In our patient, compression by empyema could be ruled out by MRI. The differential diagnosis in MRI was ischemic infarction, myelitis, or a combination of both factors. The prevalence of acute transverse myelitis associated with S. aureus is rare. Most of the time, it occurs as a consequence of a hematologic spread from another infected site that can be pulmonary, cardiac, skeletal, genitourinary, gastrointestinal or cutaneous [8]. S. aureus myelitis may also develop from a local infection such as a pyomyositis of the paraspinal muscles [9].

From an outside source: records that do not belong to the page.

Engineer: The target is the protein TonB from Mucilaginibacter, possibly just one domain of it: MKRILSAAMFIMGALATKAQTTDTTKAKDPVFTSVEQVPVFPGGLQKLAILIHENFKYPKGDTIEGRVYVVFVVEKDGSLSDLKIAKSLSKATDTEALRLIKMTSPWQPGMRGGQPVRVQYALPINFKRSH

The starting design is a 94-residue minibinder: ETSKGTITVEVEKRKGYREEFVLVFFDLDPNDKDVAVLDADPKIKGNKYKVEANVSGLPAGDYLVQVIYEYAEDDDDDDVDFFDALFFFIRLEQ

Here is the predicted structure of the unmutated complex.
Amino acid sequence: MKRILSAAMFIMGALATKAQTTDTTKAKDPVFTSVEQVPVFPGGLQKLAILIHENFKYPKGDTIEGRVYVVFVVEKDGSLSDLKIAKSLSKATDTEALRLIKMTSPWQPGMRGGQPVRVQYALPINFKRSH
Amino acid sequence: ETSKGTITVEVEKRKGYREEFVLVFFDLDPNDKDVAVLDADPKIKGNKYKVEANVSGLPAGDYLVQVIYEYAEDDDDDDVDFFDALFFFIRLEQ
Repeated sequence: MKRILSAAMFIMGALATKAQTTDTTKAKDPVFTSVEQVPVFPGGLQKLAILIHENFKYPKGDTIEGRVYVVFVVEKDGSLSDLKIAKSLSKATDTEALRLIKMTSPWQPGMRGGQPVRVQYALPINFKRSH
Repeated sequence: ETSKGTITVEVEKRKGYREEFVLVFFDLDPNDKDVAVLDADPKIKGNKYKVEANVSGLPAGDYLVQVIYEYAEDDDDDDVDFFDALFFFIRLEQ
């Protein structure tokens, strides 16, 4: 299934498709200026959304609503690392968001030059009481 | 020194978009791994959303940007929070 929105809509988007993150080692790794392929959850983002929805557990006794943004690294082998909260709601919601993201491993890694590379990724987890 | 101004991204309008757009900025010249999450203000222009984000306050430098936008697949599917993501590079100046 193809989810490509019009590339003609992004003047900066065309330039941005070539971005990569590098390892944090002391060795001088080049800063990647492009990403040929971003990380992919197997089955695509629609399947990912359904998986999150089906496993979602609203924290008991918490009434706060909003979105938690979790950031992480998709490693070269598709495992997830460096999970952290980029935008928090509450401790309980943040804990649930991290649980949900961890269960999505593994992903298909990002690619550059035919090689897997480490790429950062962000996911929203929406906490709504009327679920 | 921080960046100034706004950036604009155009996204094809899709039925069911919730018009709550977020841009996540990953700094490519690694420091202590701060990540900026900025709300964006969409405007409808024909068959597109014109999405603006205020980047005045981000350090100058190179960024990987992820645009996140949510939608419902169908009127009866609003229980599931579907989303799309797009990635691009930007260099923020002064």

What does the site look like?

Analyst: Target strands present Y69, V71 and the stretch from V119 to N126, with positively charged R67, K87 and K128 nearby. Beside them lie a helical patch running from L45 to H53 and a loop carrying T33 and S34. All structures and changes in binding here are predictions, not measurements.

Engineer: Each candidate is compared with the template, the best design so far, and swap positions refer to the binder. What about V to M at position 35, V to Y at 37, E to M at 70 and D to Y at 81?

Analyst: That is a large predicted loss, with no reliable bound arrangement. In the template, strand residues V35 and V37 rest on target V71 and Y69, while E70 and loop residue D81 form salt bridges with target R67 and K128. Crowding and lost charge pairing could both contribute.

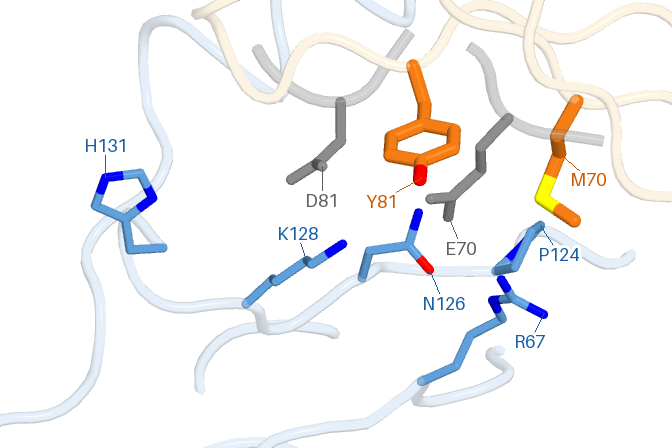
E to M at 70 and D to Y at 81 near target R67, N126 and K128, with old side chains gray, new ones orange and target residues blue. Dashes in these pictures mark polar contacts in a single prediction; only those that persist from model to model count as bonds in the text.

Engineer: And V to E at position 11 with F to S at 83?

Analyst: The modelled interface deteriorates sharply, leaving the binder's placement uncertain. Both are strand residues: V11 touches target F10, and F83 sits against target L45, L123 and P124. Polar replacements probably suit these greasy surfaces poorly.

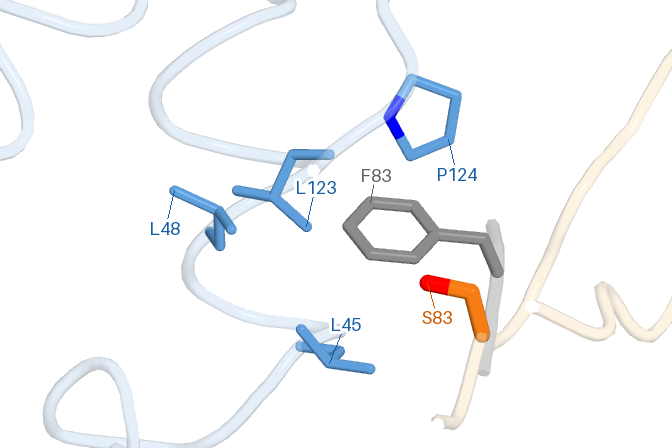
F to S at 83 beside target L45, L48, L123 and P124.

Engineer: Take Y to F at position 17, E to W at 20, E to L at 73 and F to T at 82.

The diagnosis of an infectious myelitis is based on MRI findings, which typically show a spinal cord hypersignal on T2-weighted images, which is sometimes associated with swelling [1, 8]. The differential diagnosis of an intramedullary spinal cord lesion with a high T2 signal intensity on MRI should also include primary neoplasm and infarction involving the anterior spinal artery. Less common etiologies include recent trauma, multiple sclerosis, sarcoidosis, HIV infection, systemic lupus erythematosus, radiation therapy, exposure to toxins, vascular malformation and herpes infection [8].

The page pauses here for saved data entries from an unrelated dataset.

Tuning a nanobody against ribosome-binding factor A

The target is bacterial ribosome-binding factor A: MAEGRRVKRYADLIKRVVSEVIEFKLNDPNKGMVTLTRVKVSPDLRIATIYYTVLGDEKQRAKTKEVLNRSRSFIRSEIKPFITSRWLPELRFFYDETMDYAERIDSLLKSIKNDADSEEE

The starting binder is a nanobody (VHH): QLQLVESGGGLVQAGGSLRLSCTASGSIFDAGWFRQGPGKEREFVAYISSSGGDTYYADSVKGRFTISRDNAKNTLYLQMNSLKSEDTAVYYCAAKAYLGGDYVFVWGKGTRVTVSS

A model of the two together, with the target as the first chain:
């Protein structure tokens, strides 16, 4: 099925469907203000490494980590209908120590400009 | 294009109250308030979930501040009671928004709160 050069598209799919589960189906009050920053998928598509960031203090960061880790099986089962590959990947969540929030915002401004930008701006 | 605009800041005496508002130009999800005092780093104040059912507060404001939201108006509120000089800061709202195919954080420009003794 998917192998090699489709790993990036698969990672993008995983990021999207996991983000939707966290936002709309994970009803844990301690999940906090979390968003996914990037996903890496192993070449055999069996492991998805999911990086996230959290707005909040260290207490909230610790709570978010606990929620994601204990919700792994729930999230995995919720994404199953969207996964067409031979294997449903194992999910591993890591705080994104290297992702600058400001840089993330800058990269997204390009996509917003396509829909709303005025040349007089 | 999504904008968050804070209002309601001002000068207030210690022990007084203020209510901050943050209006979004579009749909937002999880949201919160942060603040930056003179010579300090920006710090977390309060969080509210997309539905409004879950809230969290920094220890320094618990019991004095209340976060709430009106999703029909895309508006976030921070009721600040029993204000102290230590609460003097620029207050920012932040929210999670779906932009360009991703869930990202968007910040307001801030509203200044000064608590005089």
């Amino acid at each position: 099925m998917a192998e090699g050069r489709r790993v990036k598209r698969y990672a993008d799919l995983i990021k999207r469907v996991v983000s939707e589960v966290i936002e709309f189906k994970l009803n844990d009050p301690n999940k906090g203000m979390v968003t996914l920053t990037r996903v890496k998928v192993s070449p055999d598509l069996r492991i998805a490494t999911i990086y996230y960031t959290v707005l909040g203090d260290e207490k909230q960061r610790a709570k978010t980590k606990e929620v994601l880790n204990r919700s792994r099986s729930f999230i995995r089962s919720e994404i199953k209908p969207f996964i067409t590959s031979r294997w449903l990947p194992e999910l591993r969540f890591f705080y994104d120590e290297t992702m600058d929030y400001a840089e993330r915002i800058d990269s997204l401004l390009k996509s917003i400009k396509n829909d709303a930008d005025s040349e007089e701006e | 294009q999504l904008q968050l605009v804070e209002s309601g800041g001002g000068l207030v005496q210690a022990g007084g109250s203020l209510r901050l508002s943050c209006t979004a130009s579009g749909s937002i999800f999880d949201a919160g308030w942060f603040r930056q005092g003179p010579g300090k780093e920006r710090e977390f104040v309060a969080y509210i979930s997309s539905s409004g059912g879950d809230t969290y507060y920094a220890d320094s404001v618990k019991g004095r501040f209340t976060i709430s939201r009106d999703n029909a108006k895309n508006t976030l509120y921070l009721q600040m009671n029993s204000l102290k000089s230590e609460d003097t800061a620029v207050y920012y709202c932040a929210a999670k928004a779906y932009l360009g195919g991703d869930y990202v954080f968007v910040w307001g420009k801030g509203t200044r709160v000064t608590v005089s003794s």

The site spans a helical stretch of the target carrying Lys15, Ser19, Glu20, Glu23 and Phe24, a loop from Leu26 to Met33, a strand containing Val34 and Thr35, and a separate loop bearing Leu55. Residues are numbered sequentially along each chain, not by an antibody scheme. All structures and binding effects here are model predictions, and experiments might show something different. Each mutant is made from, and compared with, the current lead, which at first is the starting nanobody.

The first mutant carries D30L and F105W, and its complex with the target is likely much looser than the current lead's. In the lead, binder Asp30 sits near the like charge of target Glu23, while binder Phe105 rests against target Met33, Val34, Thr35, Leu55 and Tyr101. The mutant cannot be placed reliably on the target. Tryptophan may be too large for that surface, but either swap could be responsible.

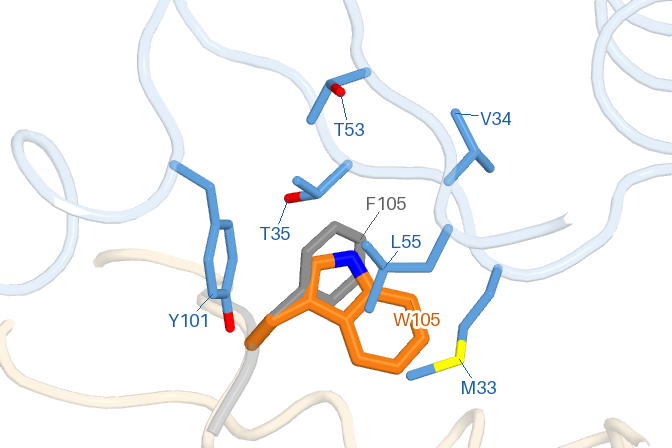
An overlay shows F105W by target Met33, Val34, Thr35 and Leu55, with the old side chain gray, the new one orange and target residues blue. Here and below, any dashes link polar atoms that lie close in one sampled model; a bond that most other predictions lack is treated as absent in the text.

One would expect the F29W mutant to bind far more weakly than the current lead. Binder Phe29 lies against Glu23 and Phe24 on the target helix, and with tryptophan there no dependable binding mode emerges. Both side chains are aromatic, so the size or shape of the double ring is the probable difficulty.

The pathological findings in the present case excluded the diagnosis of myelitis and confirmed that the spinal cord injury was of ischemic origin. The patient never experienced hypotension or shock, which could have contributed to vascular compromise of the spinal cord. There was no evidence of cerebral septic venous thrombosis. We conclude that the mechanism was likely a decrease in blood supply due to extensive arachnoiditis, which is rarely reported after bacterial meningitis [10, 11, 12]. Despite the persistence of positive blood cultures under appropriate antimicrobial therapy, we did not observe any abscess formation. The source of the bacteremia was never definitely identified, but could be a possible peripheral thrombophlebitis.

Disclosure Statement

The authors have no conflict of interest to declare.